Ectopic Pregnancy – An ectopic pregnancy is when the pregnancy implants somewhere outside the uterus, such as in one of the fallopian tubes. In rare cases, implantation can happen in the cervix or stomach area. Approximately 1 in 60 pregnancies will be ectopic, and they can happen due to a condition that blocks or slows down the movement of the fertilized egg through the fallopian tube to the uterus.
Previous ectopic pregnancies that women have had can increase the odds of it happening again, as well as having a previous pelvic surgery, endometriosis which is the lining growing outside of the uterus, or an infection in the tubes. Sometimes the cause is simply unknown.
The symptoms of ectopic pregnancy are vaginal bleeding and spotting, sharp abdominal pain, and cramps that are stronger than menstrual cramps which is again felt in in the lower stomach area. Other signs are dropping hCG levels, as well as shoulder tip pain, bladder problems as well as collapsing.
“Ectopic pregnancy is a serious condition and either surgery will be needed to dissolve the pregnancy, or the patient will have to go on chemotherapy drugs that are meant to dissolve it.”

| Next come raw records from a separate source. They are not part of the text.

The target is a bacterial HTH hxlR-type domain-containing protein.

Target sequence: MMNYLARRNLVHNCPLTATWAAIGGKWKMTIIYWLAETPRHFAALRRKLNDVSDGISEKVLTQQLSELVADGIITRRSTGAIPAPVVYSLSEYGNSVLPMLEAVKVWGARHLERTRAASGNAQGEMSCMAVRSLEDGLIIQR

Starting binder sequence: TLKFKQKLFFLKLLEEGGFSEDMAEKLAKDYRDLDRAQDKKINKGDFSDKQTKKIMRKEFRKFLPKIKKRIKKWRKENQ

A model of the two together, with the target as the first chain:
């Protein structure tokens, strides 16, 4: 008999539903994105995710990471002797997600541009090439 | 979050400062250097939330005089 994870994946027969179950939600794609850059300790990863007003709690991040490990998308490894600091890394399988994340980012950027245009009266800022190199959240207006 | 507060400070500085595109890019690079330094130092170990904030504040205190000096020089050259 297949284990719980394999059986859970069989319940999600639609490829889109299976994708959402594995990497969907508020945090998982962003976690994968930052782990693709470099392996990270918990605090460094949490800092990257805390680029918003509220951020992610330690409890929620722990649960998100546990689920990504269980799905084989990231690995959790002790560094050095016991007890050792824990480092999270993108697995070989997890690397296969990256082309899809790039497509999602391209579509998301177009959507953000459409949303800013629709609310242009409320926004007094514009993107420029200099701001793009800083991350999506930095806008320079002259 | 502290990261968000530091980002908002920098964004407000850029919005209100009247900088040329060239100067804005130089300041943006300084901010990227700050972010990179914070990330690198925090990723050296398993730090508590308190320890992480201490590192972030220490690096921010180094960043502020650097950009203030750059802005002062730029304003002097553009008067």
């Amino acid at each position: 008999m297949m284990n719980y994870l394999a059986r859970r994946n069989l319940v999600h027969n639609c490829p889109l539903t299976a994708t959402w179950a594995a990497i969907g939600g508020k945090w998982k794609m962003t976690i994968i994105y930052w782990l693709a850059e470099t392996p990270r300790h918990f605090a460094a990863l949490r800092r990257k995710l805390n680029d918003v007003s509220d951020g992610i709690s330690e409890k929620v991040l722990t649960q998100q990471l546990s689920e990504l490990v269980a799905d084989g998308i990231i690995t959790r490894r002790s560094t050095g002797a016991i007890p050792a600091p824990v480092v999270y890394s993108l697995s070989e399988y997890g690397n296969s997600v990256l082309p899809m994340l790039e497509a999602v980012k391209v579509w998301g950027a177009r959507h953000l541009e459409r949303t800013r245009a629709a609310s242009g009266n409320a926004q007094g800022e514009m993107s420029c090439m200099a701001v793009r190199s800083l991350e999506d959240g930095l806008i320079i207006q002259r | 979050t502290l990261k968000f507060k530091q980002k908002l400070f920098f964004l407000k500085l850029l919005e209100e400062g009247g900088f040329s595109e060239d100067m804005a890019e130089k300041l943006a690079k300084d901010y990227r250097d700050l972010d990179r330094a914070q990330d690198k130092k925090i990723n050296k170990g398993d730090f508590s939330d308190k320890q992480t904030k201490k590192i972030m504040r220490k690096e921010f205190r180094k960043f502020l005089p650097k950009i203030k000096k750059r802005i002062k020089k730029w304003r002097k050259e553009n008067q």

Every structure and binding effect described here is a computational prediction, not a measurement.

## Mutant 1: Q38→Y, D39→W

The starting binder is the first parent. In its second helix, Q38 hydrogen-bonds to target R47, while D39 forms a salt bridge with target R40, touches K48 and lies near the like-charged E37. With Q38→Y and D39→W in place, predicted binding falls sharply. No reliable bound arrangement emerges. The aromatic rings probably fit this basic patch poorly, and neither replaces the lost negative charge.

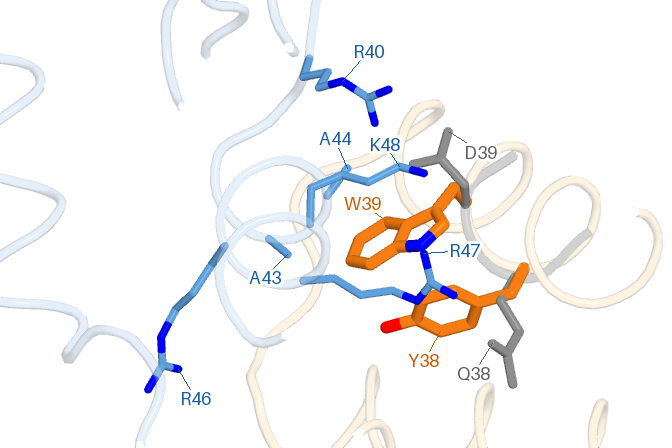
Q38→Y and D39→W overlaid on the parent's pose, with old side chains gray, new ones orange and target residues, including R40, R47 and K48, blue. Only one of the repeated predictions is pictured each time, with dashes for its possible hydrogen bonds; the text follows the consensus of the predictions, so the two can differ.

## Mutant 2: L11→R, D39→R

Molar Pregnancy – The last reason that spotting or bleeding can happen in early pregnancy is due to a molar pregnancy which is incredibly rare. A mole or molar pregnancy results when abnormal tissue has been growing instead of an embryo, and it occurs at the rate of 1 in 1000 pregnancies. Another term for this is GTD, which is gestational trophoblastic disease.
GTD is the result of a genetic error which is the abnormality of the placenta that happens when fertilization occurs.
Symptoms of a molar pregnancy are spotting or bleeding, increasing hCG levels which without an ultrasound can be mistaken as possibly having twins, lots of nausea and vomiting and high blood pressure. It is detected during an ultrasound or when no heart tone is detected. Occasionally after a molar pregnancy, a rare complication such as thyroid disease can happen.
Again if bleeding or spotting during early pregnancy happens, the first thing to do is contact your doctor right away, and use a pad or panty liner so you can be aware of the type and level of bleeding as your doctor will need to look at it. Never use a tampon, douche or introduce anything into the vagina during the bleeding.
But please don’t jump to conclusions, and try to stay positive. It could just be early pregnancy bleeding that is safe for you and your growing fetus!